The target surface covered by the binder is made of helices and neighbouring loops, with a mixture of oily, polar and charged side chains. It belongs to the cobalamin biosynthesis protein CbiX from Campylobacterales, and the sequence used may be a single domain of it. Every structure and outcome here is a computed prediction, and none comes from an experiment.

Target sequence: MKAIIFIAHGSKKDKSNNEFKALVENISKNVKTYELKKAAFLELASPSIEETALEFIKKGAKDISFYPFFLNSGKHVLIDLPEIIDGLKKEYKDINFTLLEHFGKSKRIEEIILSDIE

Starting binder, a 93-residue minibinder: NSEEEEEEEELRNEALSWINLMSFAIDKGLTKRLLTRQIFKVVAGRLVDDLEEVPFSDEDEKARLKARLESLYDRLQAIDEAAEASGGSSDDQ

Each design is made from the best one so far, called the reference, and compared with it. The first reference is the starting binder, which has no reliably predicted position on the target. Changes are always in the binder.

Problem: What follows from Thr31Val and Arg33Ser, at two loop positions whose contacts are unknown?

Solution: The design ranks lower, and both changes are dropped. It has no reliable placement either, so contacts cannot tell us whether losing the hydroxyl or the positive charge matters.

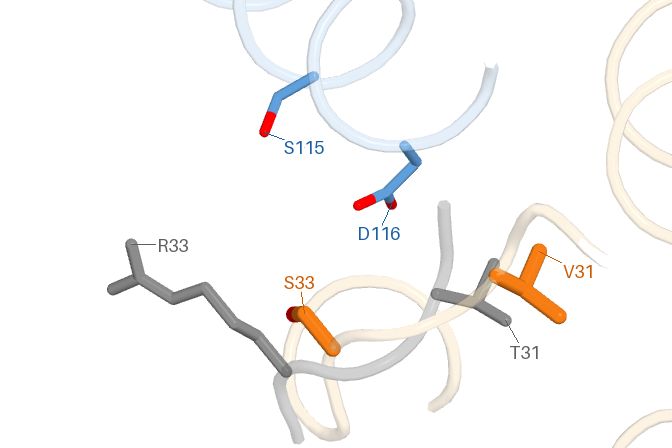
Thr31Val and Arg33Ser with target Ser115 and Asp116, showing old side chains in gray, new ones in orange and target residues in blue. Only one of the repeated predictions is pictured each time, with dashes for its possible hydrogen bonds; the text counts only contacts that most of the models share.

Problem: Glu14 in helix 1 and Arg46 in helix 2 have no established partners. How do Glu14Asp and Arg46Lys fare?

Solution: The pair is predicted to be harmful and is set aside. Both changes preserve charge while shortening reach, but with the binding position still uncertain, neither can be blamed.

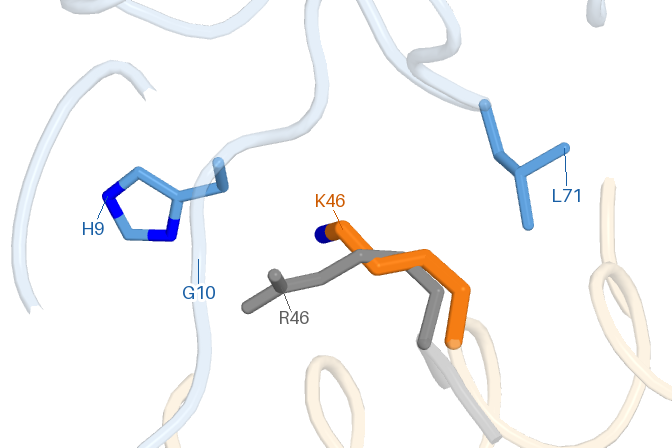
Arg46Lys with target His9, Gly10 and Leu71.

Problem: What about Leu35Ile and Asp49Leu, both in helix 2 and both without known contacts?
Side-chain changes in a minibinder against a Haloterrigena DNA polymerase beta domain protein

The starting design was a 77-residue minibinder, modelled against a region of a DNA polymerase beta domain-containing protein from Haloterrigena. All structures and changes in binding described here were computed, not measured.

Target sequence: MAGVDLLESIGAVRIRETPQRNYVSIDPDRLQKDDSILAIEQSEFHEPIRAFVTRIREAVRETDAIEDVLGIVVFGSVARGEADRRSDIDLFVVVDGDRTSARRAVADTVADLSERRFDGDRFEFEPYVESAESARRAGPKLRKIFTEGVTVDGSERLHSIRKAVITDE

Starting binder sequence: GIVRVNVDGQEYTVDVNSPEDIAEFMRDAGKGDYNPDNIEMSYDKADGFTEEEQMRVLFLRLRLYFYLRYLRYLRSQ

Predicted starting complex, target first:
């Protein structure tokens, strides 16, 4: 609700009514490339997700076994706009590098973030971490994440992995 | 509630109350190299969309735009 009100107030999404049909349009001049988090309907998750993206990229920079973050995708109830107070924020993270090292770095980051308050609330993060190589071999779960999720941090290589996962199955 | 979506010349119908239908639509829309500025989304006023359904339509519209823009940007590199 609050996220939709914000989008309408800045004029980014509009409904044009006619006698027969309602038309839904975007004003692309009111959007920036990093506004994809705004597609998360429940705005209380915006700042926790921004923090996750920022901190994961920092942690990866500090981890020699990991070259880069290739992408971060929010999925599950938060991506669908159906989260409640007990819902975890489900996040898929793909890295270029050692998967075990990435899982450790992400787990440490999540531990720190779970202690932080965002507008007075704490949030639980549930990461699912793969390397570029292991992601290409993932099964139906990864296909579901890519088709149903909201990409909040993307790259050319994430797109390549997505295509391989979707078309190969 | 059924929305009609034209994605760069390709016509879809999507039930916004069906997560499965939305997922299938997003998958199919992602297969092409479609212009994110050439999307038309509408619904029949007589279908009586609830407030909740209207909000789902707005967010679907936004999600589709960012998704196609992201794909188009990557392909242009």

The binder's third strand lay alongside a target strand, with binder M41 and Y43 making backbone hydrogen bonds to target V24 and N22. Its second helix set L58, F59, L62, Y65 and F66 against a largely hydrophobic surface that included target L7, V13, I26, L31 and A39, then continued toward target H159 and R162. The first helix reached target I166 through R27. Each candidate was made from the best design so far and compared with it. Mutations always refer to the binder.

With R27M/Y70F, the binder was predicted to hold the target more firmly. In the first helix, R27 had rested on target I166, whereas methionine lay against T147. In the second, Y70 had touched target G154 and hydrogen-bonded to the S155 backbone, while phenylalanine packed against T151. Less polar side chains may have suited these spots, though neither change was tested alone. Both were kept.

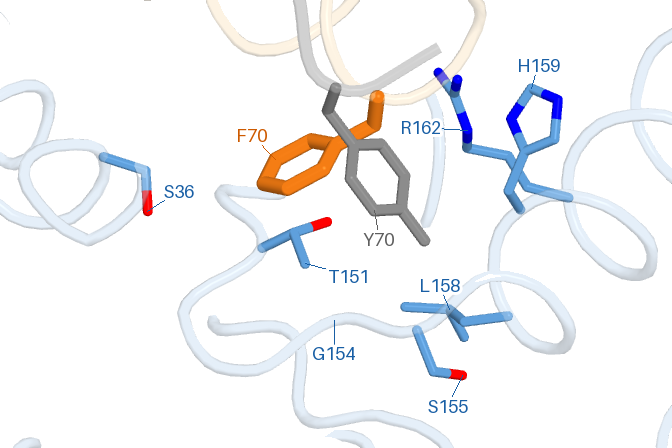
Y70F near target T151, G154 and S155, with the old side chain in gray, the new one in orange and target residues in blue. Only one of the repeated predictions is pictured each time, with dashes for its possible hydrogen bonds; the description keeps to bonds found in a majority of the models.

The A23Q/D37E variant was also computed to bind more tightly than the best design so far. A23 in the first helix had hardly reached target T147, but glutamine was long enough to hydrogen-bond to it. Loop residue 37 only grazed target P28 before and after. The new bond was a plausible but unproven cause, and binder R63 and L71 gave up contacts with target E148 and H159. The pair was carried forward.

- Exercise -
Transcribe the listing above verbatim. Omit the pictures.

- Solution for this exercise -
The target surface covered by the binder is made of helices and neighbouring loops, with a mixture of oily, polar and charged side chains. It belongs to the cobalamin biosynthesis protein CbiX from Campylobacterales, and the sequence used may be a single domain of it. Every structure and outcome here is a computed prediction, and none comes from an experiment.

Target sequence: MKAIIFIAHGSKKDKSNNEFKALVENISKNVKTYELKKAAFLELASPSIEETALEFIKKGAKDISFYPFFLNSGKHVLIDLPEIIDGLKKEYKDINFTLLEHFGKSKRIEEIILSDIE

Starting binder, a 93-residue minibinder: NSEEEEEEEELRNEALSWINLMSFAIDKGLTKRLLTRQIFKVVAGRLVDDLEEVPFSDEDEKARLKARLESLYDRLQAIDEAAEASGGSSDDQ

Each design is made from the best one so far, called the reference, and compared with it. The first reference is the starting binder, which has no reliably predicted position on the target. Changes are always in the binder.

Problem: What follows from Thr31Val and Arg33Ser, at two loop positions whose contacts are unknown?

Solution: The design ranks lower, and both changes are dropped. It has no reliable placement either, so contacts cannot tell us whether losing the hydroxyl or the positive charge matters.

Thr31Val and Arg33Ser with target Ser115 and Asp116, showing old side chains in gray, new ones in orange and target residues in blue. Only one of the repeated predictions is pictured each time, with dashes for its possible hydrogen bonds; the text counts only contacts that most of the models share.

Problem: Glu14 in helix 1 and Arg46 in helix 2 have no established partners. How do Glu14Asp and Arg46Lys fare?

Solution: The pair is predicted to be harmful and is set aside. Both changes preserve charge while shortening reach, but with the binding position still uncertain, neither can be blamed.

Arg46Lys with target His9, Gly10 and Leu71.

Problem: What about Leu35Ile and Asp49Leu, both in helix 2 and both without known contacts?
Side-chain changes in a minibinder against a Haloterrigena DNA polymerase beta domain protein

The starting design was a 77-residue minibinder, modelled against a region of a DNA polymerase beta domain-containing protein from Haloterrigena. All structures and changes in binding described here were computed, not measured.

Target sequence: MAGVDLLESIGAVRIRETPQRNYVSIDPDRLQKDDSILAIEQSEFHEPIRAFVTRIREAVRETDAIEDVLGIVVFGSVARGEADRRSDIDLFVVVDGDRTSARRAVADTVADLSERRFDGDRFEFEPYVESAESARRAGPKLRKIFTEGVTVDGSERLHSIRKAVITDE

Starting binder sequence: GIVRVNVDGQEYTVDVNSPEDIAEFMRDAGKGDYNPDNIEMSYDKADGFTEEEQMRVLFLRLRLYFYLRYLRYLRSQ

Predicted starting complex, target first:
């Protein structure tokens, strides 16, 4: 609700009514490339997700076994706009590098973030971490994440992995 | 509630109350190299969309735009 009100107030999404049909349009001049988090309907998750993206990229920079973050995708109830107070924020993270090292770095980051308050609330993060190589071999779960999720941090290589996962199955 | 979506010349119908239908639509829309500025989304006023359904339509519209823009940007590199 609050996220939709914000989008309408800045004029980014509009409904044009006619006698027969309602038309839904975007004003692309009111959007920036990093506004994809705004597609998360429940705005209380915006700042926790921004923090996750920022901190994961920092942690990866500090981890020699990991070259880069290739992408971060929010999925599950938060991506669908159906989260409640007990819902975890489900996040898929793909890295270029050692998967075990990435899982450790992400787990440490999540531990720190779970202690932080965002507008007075704490949030639980549930990461699912793969390397570029292991992601290409993932099964139906990864296909579901890519088709149903909201990409909040993307790259050319994430797109390549997505295509391989979707078309190969 | 059924929305009609034209994605760069390709016509879809999507039930916004069906997560499965939305997922299938997003998958199919992602297969092409479609212009994110050439999307038309509408619904029949007589279908009586609830407030909740209207909000789902707005967010679907936004999600589709960012998704196609992201794909188009990557392909242009």

The binder's third strand lay alongside a target strand, with binder M41 and Y43 making backbone hydrogen bonds to target V24 and N22. Its second helix set L58, F59, L62, Y65 and F66 against a largely hydrophobic surface that included target L7, V13, I26, L31 and A39, then continued toward target H159 and R162. The first helix reached target I166 through R27. Each candidate was made from the best design so far and compared with it. Mutations always refer to the binder.

With R27M/Y70F, the binder was predicted to hold the target more firmly. In the first helix, R27 had rested on target I166, whereas methionine lay against T147. In the second, Y70 had touched target G154 and hydrogen-bonded to the S155 backbone, while phenylalanine packed against T151. Less polar side chains may have suited these spots, though neither change was tested alone. Both were kept.

Y70F near target T151, G154 and S155, with the old side chain in gray, the new one in orange and target residues in blue. Only one of the repeated predictions is pictured each time, with dashes for its possible hydrogen bonds; the description keeps to bonds found in a majority of the models.

The A23Q/D37E variant was also computed to bind more tightly than the best design so far. A23 in the first helix had hardly reached target T147, but glutamine was long enough to hydrogen-bond to it. Loop residue 37 only grazed target P28 before and after. The new bond was a plausible but unproven cause, and binder R63 and L71 gave up contacts with target E148 and H159. The pair was carried forward.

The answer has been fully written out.